就在此时,头顶上的木塔发出“吱呀”一声巨响,整个塔顶坍塌了下来,我来不及作任何思考,纵身一跃,跳入了地宫之中。
第六十一章 金棺银椁
没想到地宫的高度还不低,我这一下子跃了下来,没有事先做任何准备,把脚给崴了一下,剧烈的疼痛瞬间从脚踝蔓延开来。
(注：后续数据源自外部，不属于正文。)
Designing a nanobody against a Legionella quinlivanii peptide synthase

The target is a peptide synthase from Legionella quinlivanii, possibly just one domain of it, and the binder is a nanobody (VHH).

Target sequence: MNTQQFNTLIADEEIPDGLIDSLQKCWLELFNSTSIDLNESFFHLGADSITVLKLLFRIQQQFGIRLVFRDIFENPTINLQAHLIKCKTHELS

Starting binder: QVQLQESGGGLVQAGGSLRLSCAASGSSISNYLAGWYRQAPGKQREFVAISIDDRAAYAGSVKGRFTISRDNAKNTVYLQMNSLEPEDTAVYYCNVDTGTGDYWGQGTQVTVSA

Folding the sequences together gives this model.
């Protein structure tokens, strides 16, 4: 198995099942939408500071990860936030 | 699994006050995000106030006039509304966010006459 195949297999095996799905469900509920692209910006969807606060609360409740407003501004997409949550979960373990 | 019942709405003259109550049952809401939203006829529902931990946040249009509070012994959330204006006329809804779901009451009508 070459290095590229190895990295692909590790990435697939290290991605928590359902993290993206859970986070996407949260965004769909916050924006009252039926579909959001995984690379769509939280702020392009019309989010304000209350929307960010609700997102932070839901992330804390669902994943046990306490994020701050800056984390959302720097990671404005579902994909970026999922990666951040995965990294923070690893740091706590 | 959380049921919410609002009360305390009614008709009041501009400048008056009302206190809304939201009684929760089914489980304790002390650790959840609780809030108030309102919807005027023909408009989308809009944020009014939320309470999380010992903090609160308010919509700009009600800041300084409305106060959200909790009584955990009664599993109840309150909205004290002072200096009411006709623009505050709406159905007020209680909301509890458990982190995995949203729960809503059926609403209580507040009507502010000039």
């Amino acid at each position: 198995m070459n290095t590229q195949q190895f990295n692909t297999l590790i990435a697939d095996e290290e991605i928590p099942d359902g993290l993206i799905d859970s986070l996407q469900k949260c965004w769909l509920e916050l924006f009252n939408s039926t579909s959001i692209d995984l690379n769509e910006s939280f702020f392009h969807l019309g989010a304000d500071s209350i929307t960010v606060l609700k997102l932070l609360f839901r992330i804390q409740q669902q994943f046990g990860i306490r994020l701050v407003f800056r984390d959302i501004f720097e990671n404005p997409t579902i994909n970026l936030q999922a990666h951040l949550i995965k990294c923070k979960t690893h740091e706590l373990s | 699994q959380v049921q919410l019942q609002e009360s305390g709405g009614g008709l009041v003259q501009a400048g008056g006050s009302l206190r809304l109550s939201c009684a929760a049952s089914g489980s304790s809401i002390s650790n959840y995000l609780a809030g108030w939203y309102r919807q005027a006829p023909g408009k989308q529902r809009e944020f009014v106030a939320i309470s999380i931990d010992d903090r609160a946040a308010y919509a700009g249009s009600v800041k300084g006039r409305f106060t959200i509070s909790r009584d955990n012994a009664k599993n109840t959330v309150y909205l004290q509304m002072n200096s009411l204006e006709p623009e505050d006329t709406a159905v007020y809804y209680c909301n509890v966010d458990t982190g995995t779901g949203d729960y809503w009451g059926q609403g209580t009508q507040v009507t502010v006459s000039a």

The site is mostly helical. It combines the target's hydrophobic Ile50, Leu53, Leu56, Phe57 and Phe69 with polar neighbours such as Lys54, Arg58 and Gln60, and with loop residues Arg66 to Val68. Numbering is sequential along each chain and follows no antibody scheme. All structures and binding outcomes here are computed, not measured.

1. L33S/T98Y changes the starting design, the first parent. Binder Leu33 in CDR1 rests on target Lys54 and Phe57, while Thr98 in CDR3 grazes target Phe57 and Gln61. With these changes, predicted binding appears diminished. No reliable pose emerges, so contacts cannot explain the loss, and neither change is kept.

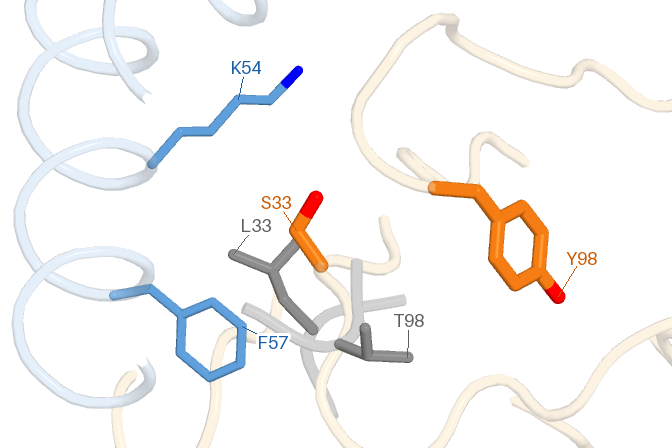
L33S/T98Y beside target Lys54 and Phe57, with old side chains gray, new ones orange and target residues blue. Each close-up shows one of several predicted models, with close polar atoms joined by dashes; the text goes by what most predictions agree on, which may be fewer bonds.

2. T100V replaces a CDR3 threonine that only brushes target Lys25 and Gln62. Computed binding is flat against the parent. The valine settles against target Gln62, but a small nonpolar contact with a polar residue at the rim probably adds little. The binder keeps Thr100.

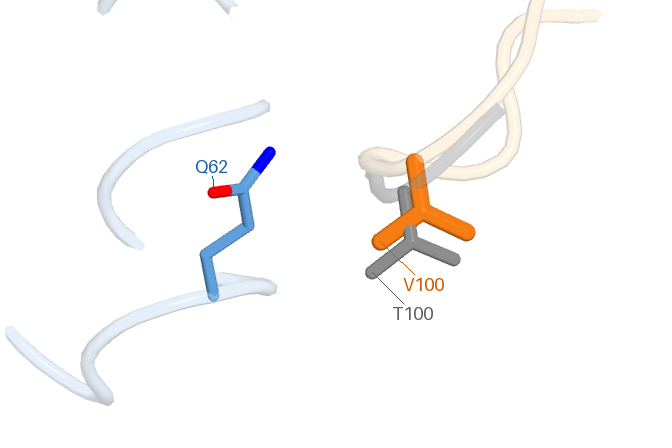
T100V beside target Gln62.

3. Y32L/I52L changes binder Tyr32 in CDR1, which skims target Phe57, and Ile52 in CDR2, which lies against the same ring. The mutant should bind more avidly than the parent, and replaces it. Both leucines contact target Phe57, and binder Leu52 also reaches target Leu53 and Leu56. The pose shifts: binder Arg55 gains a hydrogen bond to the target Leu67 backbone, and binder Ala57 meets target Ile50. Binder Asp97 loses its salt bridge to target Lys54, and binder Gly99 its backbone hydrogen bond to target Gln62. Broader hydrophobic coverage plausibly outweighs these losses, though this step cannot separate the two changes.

可是,我还来不及喘气,应该是地宫外面的阿育王塔已经承受不住塔顶的废墟压在檀木莲花上的重量了。
“轰”的巨大一声,阿育王塔像是塌陷下来一样。
紧接着,我感受到了有无数条水柱正从地宫的中央喷射出来,将我身上打得生疼。
地宫之中黑灯瞎火的,我根本搞不清楚状况,只能抱头蹲在地面,背对着水柱,尽量让肩上的背包去抵御水柱的攻击。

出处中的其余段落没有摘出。